Episode 24 – You Don’t Have To Know Everything with Ryland Leyton

 In Podcasts

Ryland Leyton is a Certified Business Analyst Professional having worked in the I.T. industry since the late 90s. Ryland is also a conference speaker and an agile coach for the International Institute of Business Analysis as well as author of the book “The Agile Business Analyst: Moving From Waterfall To Agile”.

In this episode Ryland talks about the continued popularity of agile, how business need to adapt to new ways of working and why none of your experiences are ever wasted.

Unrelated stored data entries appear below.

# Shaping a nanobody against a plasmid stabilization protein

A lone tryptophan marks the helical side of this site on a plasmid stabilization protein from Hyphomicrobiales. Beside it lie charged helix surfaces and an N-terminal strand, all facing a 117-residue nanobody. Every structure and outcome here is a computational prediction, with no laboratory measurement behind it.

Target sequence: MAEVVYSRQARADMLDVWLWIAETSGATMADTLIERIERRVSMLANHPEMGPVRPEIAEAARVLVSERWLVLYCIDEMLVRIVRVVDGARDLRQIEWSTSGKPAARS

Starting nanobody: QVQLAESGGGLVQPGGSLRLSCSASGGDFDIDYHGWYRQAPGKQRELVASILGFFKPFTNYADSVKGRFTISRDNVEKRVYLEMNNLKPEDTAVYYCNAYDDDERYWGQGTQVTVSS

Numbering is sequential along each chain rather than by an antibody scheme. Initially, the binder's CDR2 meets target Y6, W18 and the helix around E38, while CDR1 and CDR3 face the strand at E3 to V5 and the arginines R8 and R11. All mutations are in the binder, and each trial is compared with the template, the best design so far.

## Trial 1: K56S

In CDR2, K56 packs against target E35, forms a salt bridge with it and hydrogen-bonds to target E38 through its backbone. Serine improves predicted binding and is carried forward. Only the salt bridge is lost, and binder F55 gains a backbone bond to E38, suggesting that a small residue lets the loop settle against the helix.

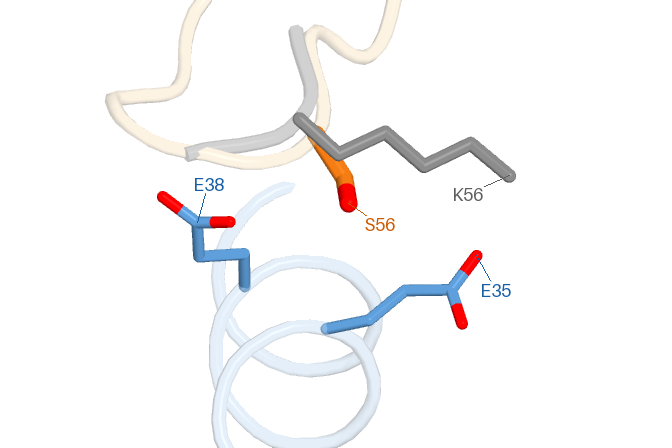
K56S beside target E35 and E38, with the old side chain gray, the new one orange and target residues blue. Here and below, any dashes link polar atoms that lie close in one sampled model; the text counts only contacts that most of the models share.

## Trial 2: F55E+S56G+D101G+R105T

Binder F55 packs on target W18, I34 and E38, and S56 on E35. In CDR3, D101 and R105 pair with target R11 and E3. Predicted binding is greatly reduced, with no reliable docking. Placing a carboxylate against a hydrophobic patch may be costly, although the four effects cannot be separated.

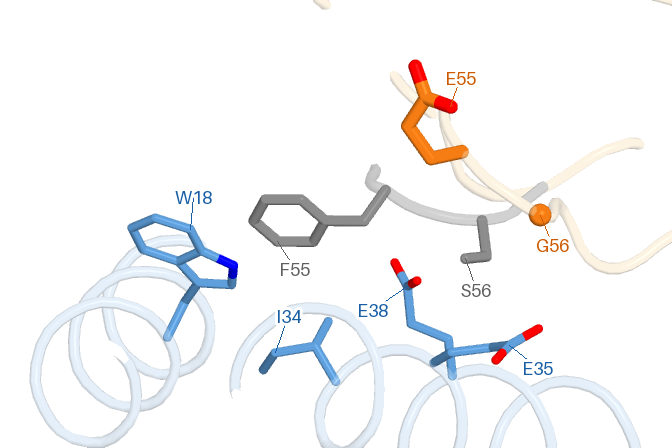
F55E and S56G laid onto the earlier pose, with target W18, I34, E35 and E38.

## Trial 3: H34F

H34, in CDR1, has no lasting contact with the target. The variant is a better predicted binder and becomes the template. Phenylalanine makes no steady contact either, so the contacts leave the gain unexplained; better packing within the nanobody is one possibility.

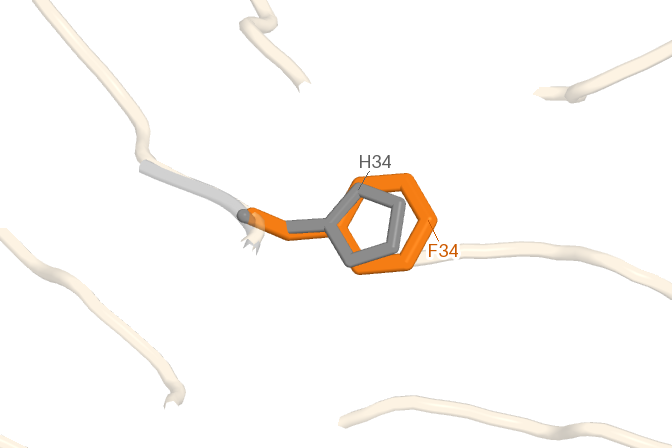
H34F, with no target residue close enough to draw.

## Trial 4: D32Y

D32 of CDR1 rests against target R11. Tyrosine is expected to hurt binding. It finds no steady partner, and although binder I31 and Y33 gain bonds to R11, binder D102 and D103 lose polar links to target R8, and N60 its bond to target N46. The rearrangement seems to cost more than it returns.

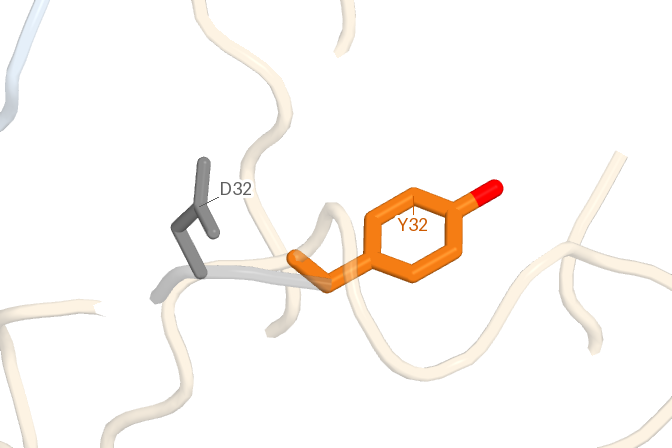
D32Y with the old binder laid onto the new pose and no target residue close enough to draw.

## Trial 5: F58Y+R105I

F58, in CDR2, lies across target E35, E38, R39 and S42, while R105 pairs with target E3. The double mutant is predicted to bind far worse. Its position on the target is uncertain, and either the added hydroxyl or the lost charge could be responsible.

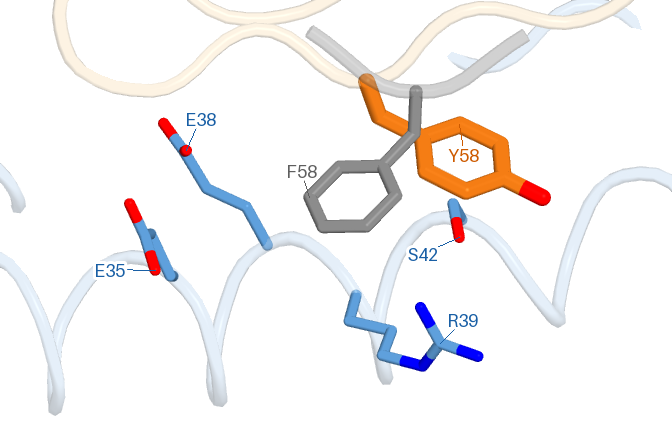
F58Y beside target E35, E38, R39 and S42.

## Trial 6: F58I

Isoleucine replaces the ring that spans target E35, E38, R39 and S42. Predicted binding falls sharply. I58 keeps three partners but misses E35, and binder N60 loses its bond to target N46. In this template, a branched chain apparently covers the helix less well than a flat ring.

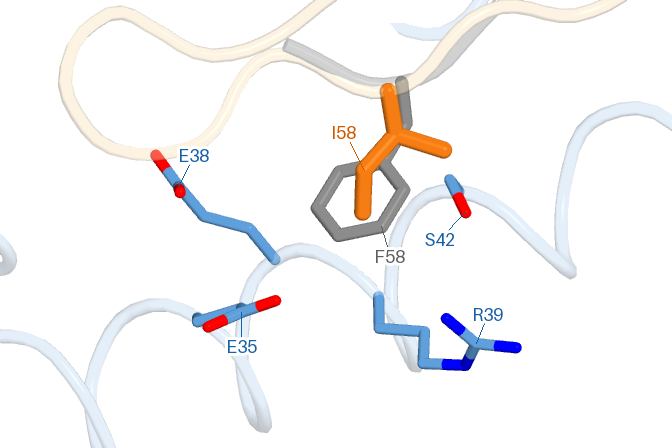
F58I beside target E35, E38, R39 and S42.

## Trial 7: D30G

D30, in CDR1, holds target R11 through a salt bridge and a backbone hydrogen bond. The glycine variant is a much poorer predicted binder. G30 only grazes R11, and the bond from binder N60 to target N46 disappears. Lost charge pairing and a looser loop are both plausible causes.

Ryland also discusses the importance of not being perceived as over confident.


Time Stamped Show Notes

(01:01) – Phil introduces Ryland Leyton

(01:29) – Ryland tells us that he entered the I.T. field from the counselling field

(01:45) – However Ryland found out that he was much more interested in helping people solve their problems

(01:58) – Ryland started off in database work and then onto software programming and web programming

(02:06) – Along the way Ryland found that he was informally doing business analysis and project management

(02:21) – The company Ryland was working for liked the results he was getting

(02:30) – Consequently Ryland moved into a more formal business analysis and project management role

(02:34) – For the past ten to fifteen years Ryland has been predominantly doing business analysis work and specialising into agile where he can

(02:46) – Phil and Ryland discuss the continued popularity and future of agile


(04:27) – Unique Career Tip: Ryland talks about a manager who taught him some good lessons which have stayed with him

(05:12) – Ryland describes how his manager told him that she would never know computers the way he does

(05:32) – She made it clear to Ryland that she knew the business inside out

(06:08) – But you don’t have to know everything

(06:14) – You only need to know the things that you’re supposed to know and a little more

(06:19) – Stand where you know what you know, and admit what you don’t

(06:52) – You may want to appear confident all the time but that’s simply not possible

(07:07) – You will learn more and be brought into more circles if you’re honest about what you do and don’t know


(08:03) – Worst Career Moment: Ryland talks about how he perceived himself as being helpful and willing to teach people things

(09:04) – However Ryland’s boss sat him down one day and told him that there were some changes he would have to make to advance his career

(09:39) – Ryland’s boss told him that he wasn’t being as helpful as he thought he was

(09:44) – People saw Ryland as resistant, difficult, challenging and in some cases arrogant

(10:29) – Ryland describes how the cultural differences between the companies he had worked for had a bearing on this

(10:59) – Ryland’s boss asked him to be more immediately responsive rather than scheduling time to help people

(11:51) – This was very different to the way Ryland perceived himself and was very hard for him to accept but he made the change


(13:21) – Career Highlight / Greatest Success: Ryland says that it was the experiences which led up to writing his book and when the book came out

(13:37) – Agile had become a hot topic in the Atlanta area and business analysts were trying to work out how to fit in

(13:46) – Ryland had just had some really good experiences with his first business analyst in agile job

(13:52) – He had crafted some agile processes and business analyst processes

(14:00) – Ryland volunteered to present on how business analysts fit into agile and the skills you need

(14:21) – The presentation was very successful and produced many questions from an audience wanting information

(14:40) – Many people were concerned about their careers

(14:48) – After this and some follow up sessions Ryland decided that he needed to write a book on the subject

(15:01) – Ryland talks about how he wrote the book over a nine month period and how he got it published

(15:50) – Ryland says that writing the book was a calling and something for which he had a passion to do


(17:12) – What Excites You About The Future of a Career in I.T.? Ryland talks about the future of agile in I.T.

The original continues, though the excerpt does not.